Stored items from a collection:
=-=-=-=-=
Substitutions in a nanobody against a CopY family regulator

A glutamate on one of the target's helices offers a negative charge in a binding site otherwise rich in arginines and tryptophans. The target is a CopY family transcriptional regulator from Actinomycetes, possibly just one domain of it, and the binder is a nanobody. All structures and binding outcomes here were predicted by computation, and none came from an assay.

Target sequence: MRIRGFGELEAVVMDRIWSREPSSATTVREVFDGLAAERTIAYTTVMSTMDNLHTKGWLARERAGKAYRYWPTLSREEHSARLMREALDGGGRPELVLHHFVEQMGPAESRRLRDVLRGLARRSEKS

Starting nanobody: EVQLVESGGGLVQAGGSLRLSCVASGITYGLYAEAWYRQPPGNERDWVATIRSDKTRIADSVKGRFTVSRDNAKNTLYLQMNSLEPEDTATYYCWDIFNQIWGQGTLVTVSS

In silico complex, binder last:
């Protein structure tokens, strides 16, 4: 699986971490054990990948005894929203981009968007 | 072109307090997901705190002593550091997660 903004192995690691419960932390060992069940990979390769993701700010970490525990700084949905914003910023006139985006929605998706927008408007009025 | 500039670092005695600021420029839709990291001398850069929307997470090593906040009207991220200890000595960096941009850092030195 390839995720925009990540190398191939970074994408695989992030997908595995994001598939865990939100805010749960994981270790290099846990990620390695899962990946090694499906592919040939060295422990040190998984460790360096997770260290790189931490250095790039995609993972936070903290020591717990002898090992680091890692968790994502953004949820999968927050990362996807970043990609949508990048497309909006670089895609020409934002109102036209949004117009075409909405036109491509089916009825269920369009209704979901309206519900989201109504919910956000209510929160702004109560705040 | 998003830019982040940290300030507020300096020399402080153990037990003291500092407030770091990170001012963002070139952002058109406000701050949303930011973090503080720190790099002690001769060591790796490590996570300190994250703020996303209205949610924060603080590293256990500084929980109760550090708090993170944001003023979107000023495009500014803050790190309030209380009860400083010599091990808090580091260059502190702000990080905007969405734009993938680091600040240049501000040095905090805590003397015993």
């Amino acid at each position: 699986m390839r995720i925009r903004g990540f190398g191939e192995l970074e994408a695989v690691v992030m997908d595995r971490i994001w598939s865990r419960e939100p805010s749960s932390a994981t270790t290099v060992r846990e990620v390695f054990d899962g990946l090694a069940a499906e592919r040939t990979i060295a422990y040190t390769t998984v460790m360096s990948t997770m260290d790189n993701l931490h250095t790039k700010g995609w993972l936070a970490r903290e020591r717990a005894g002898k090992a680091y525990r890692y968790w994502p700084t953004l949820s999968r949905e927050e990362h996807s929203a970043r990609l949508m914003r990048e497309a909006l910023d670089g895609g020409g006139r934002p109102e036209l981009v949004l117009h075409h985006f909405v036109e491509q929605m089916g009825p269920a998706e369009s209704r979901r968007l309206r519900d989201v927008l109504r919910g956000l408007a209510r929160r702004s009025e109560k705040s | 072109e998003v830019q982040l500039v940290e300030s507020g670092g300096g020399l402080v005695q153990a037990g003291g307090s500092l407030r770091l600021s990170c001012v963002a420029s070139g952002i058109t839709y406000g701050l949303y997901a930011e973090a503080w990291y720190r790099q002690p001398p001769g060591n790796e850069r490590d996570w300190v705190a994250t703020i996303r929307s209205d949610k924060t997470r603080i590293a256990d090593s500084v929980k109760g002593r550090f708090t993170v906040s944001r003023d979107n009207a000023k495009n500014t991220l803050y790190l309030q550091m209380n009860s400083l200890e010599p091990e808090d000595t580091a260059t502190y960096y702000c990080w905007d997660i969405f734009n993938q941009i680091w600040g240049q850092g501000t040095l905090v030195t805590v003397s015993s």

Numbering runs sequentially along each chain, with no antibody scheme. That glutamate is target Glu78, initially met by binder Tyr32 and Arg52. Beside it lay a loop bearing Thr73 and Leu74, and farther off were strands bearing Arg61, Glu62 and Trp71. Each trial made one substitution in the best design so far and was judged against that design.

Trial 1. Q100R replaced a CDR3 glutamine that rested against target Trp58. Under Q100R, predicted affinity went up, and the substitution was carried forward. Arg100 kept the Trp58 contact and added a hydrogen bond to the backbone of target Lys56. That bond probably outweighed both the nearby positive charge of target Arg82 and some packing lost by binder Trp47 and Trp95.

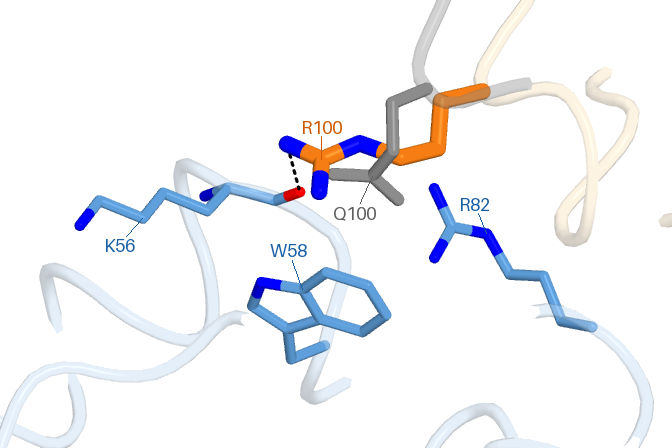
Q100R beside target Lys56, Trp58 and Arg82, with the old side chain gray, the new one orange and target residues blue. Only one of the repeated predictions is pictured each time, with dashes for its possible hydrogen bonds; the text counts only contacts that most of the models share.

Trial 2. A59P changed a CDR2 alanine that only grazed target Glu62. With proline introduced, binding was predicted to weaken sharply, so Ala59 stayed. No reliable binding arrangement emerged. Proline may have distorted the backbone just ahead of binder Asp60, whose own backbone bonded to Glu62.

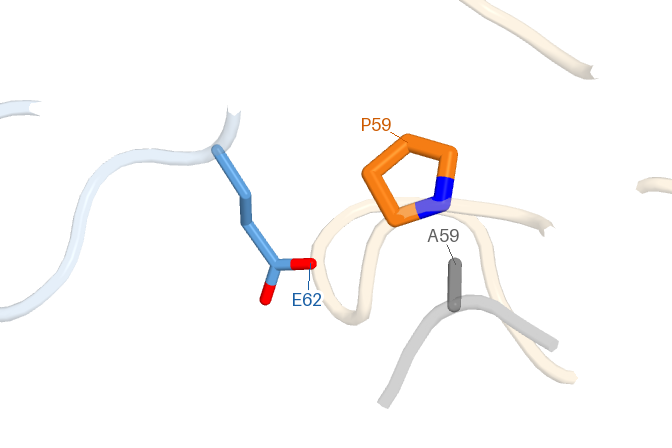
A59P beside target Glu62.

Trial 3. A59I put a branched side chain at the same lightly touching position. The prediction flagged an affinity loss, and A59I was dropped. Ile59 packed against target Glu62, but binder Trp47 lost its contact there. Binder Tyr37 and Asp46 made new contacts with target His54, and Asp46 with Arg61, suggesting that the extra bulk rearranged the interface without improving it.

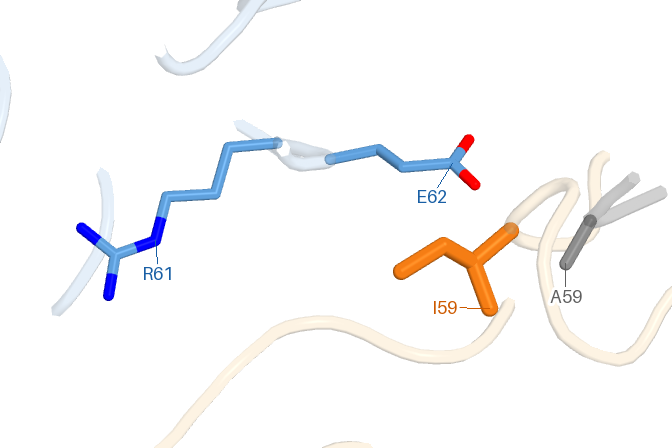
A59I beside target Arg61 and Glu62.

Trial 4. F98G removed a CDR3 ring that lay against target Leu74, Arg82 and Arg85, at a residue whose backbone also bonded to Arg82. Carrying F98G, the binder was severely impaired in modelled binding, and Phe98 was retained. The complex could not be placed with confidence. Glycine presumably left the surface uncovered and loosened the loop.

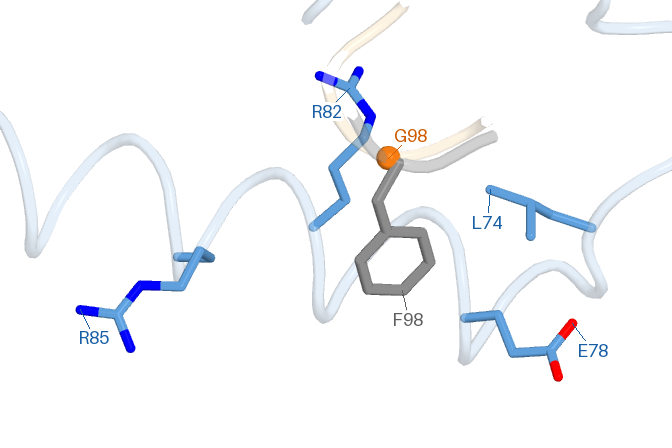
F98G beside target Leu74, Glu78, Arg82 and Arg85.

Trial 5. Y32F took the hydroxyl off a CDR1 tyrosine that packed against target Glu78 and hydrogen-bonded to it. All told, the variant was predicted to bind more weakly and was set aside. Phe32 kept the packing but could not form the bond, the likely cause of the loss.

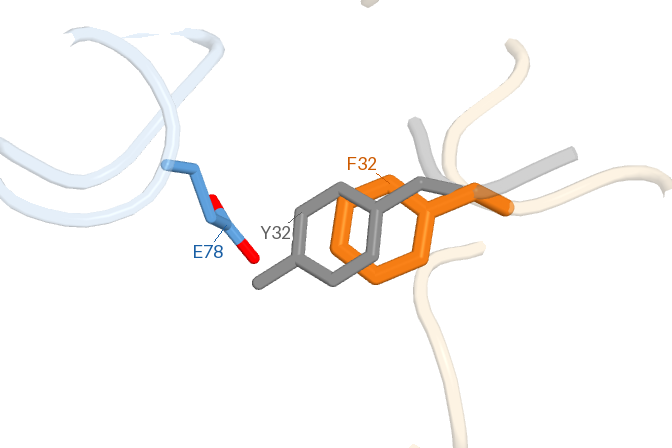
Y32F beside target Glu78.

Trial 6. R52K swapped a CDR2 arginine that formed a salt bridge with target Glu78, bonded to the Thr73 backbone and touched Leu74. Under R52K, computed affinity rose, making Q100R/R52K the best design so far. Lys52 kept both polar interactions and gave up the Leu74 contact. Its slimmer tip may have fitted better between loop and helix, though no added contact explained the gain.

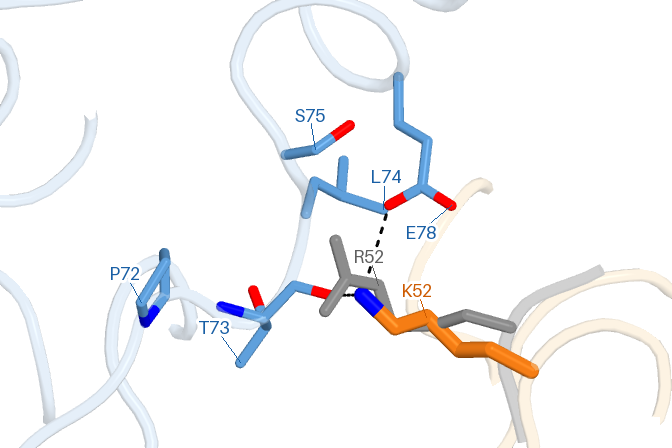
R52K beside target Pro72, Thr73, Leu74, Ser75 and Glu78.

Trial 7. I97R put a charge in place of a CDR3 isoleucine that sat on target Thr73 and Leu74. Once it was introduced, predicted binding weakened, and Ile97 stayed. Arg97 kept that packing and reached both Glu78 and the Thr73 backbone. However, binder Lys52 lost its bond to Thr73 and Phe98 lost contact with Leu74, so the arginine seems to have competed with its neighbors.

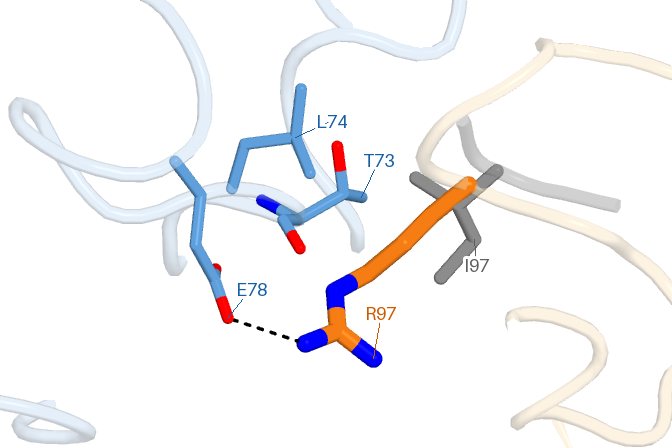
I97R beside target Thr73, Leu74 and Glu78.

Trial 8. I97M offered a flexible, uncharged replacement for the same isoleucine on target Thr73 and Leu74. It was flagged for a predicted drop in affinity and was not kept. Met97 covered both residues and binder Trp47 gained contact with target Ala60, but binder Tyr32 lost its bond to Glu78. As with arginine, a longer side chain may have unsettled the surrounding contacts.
=-=-=-=-=
Here the records must be restated exactly, minus any images.

Substitutions in a nanobody against a CopY family regulator

A glutamate on one of the target's helices offers a negative charge in a binding site otherwise rich in arginines and tryptophans. The target is a CopY family transcriptional regulator from Actinomycetes, possibly just one domain of it, and the binder is a nanobody. All structures and binding outcomes here were predicted by computation, and none came from an assay.

Target sequence: MRIRGFGELEAVVMDRIWSREPSSATTVREVFDGLAAERTIAYTTVMSTMDNLHTKGWLARERAGKAYRYWPTLSREEHSARLMREALDGGGRPELVLHHFVEQMGPAESRRLRDVLRGLARRSEKS

Starting nanobody: EVQLVESGGGLVQAGGSLRLSCVASGITYGLYAEAWYRQPPGNERDWVATIRSDKTRIADSVKGRFTVSRDNAKNTLYLQMNSLEPEDTATYYCWDIFNQIWGQGTLVTVSS

In silico complex, binder last:
């Protein structure tokens, strides 16, 4: 699986971490054990990948005894929203981009968007 | 072109307090997901705190002593550091997660 903004192995690691419960932390060992069940990979390769993701700010970490525990700084949905914003910023006139985006929605998706927008408007009025 | 500039670092005695600021420029839709990291001398850069929307997470090593906040009207991220200890000595960096941009850092030195 390839995720925009990540190398191939970074994408695989992030997908595995994001598939865990939100805010749960994981270790290099846990990620390695899962990946090694499906592919040939060295422990040190998984460790360096997770260290790189931490250095790039995609993972936070903290020591717990002898090992680091890692968790994502953004949820999968927050990362996807970043990609949508990048497309909006670089895609020409934002109102036209949004117009075409909405036109491509089916009825269920369009209704979901309206519900989201109504919910956000209510929160702004109560705040 | 998003830019982040940290300030507020300096020399402080153990037990003291500092407030770091990170001012963002070139952002058109406000701050949303930011973090503080720190790099002690001769060591790796490590996570300190994250703020996303209205949610924060603080590293256990500084929980109760550090708090993170944001003023979107000023495009500014803050790190309030209380009860400083010599091990808090580091260059502190702000990080905007969405734009993938680091600040240049501000040095905090805590003397015993």
């Amino acid at each position: 699986m390839r995720i925009r903004g990540f190398g191939e192995l970074e994408a695989v690691v992030m997908d595995r971490i994001w598939s865990r419960e939100p805010s749960s932390a994981t270790t290099v060992r846990e990620v390695f054990d899962g990946l090694a069940a499906e592919r040939t990979i060295a422990y040190t390769t998984v460790m360096s990948t997770m260290d790189n993701l931490h250095t790039k700010g995609w993972l936070a970490r903290e020591r717990a005894g002898k090992a680091y525990r890692y968790w994502p700084t953004l949820s999968r949905e927050e990362h996807s929203a970043r990609l949508m914003r990048e497309a909006l910023d670089g895609g020409g006139r934002p109102e036209l981009v949004l117009h075409h985006f909405v036109e491509q929605m089916g009825p269920a998706e369009s209704r979901r968007l309206r519900d989201v927008l109504r919910g956000l408007a209510r929160r702004s009025e109560k705040s | 072109e998003v830019q982040l500039v940290e300030s507020g670092g300096g020399l402080v005695q153990a037990g003291g307090s500092l407030r770091l600021s990170c001012v963002a420029s070139g952002i058109t839709y406000g701050l949303y997901a930011e973090a503080w990291y720190r790099q002690p001398p001769g060591n790796e850069r490590d996570w300190v705190a994250t703020i996303r929307s209205d949610k924060t997470r603080i590293a256990d090593s500084v929980k109760g002593r550090f708090t993170v906040s944001r003023d979107n009207a000023k495009n500014t991220l803050y790190l309030q550091m209380n009860s400083l200890e010599p091990e808090d000595t580091a260059t502190y960096y702000c990080w905007d997660i969405f734009n993938q941009i680091w600040g240049q850092g501000t040095l905090v030195t805590v003397s015993s």

Numbering runs sequentially along each chain, with no antibody scheme. That glutamate is target Glu78, initially met by binder Tyr32 and Arg52. Beside it lay a loop bearing Thr73 and Leu74, and farther off were strands bearing Arg61, Glu62 and Trp71. Each trial made one substitution in the best design so far and was judged against that design.

Trial 1. Q100R replaced a CDR3 glutamine that rested against target Trp58. Under Q100R, predicted affinity went up, and the substitution was carried forward. Arg100 kept the Trp58 contact and added a hydrogen bond to the backbone of target Lys56. That bond probably outweighed both the nearby positive charge of target Arg82 and some packing lost by binder Trp47 and Trp95.

Q100R beside target Lys56, Trp58 and Arg82, with the old side chain gray, the new one orange and target residues blue. Only one of the repeated predictions is pictured each time, with dashes for its possible hydrogen bonds; the text counts only contacts that most of the models share.

Trial 2. A59P changed a CDR2 alanine that only grazed target Glu62. With proline introduced, binding was predicted to weaken sharply, so Ala59 stayed. No reliable binding arrangement emerged. Proline may have distorted the backbone just ahead of binder Asp60, whose own backbone bonded to Glu62.

A59P beside target Glu62.

Trial 3. A59I put a branched side chain at the same lightly touching position. The prediction flagged an affinity loss, and A59I was dropped. Ile59 packed against target Glu62, but binder Trp47 lost its contact there. Binder Tyr37 and Asp46 made new contacts with target His54, and Asp46 with Arg61, suggesting that the extra bulk rearranged the interface without improving it.

A59I beside target Arg61 and Glu62.

Trial 4. F98G removed a CDR3 ring that lay against target Leu74, Arg82 and Arg85, at a residue whose backbone also bonded to Arg82. Carrying F98G, the binder was severely impaired in modelled binding, and Phe98 was retained. The complex could not be placed with confidence. Glycine presumably left the surface uncovered and loosened the loop.

F98G beside target Leu74, Glu78, Arg82 and Arg85.

Trial 5. Y32F took the hydroxyl off a CDR1 tyrosine that packed against target Glu78 and hydrogen-bonded to it. All told, the variant was predicted to bind more weakly and was set aside. Phe32 kept the packing but could not form the bond, the likely cause of the loss.

Y32F beside target Glu78.

Trial 6. R52K swapped a CDR2 arginine that formed a salt bridge with target Glu78, bonded to the Thr73 backbone and touched Leu74. Under R52K, computed affinity rose, making Q100R/R52K the best design so far. Lys52 kept both polar interactions and gave up the Leu74 contact. Its slimmer tip may have fitted better between loop and helix, though no added contact explained the gain.

R52K beside target Pro72, Thr73, Leu74, Ser75 and Glu78.

Trial 7. I97R put a charge in place of a CDR3 isoleucine that sat on target Thr73 and Leu74. Once it was introduced, predicted binding weakened, and Ile97 stayed. Arg97 kept that packing and reached both Glu78 and the Thr73 backbone. However, binder Lys52 lost its bond to Thr73 and Phe98 lost contact with Leu74, so the arginine seems to have competed with its neighbors.

I97R beside target Thr73, Leu74 and Glu78.

Trial 8. I97M offered a flexible, uncharged replacement for the same isoleucine on target Thr73 and Leu74. It was flagged for a predicted drop in affinity and was not kept. Met97 covered both residues and binder Trp47 gained contact with target Ala60, but binder Tyr32 lost its bond to Glu78. As with arginine, a longer side chain may have unsettled the surrounding contacts.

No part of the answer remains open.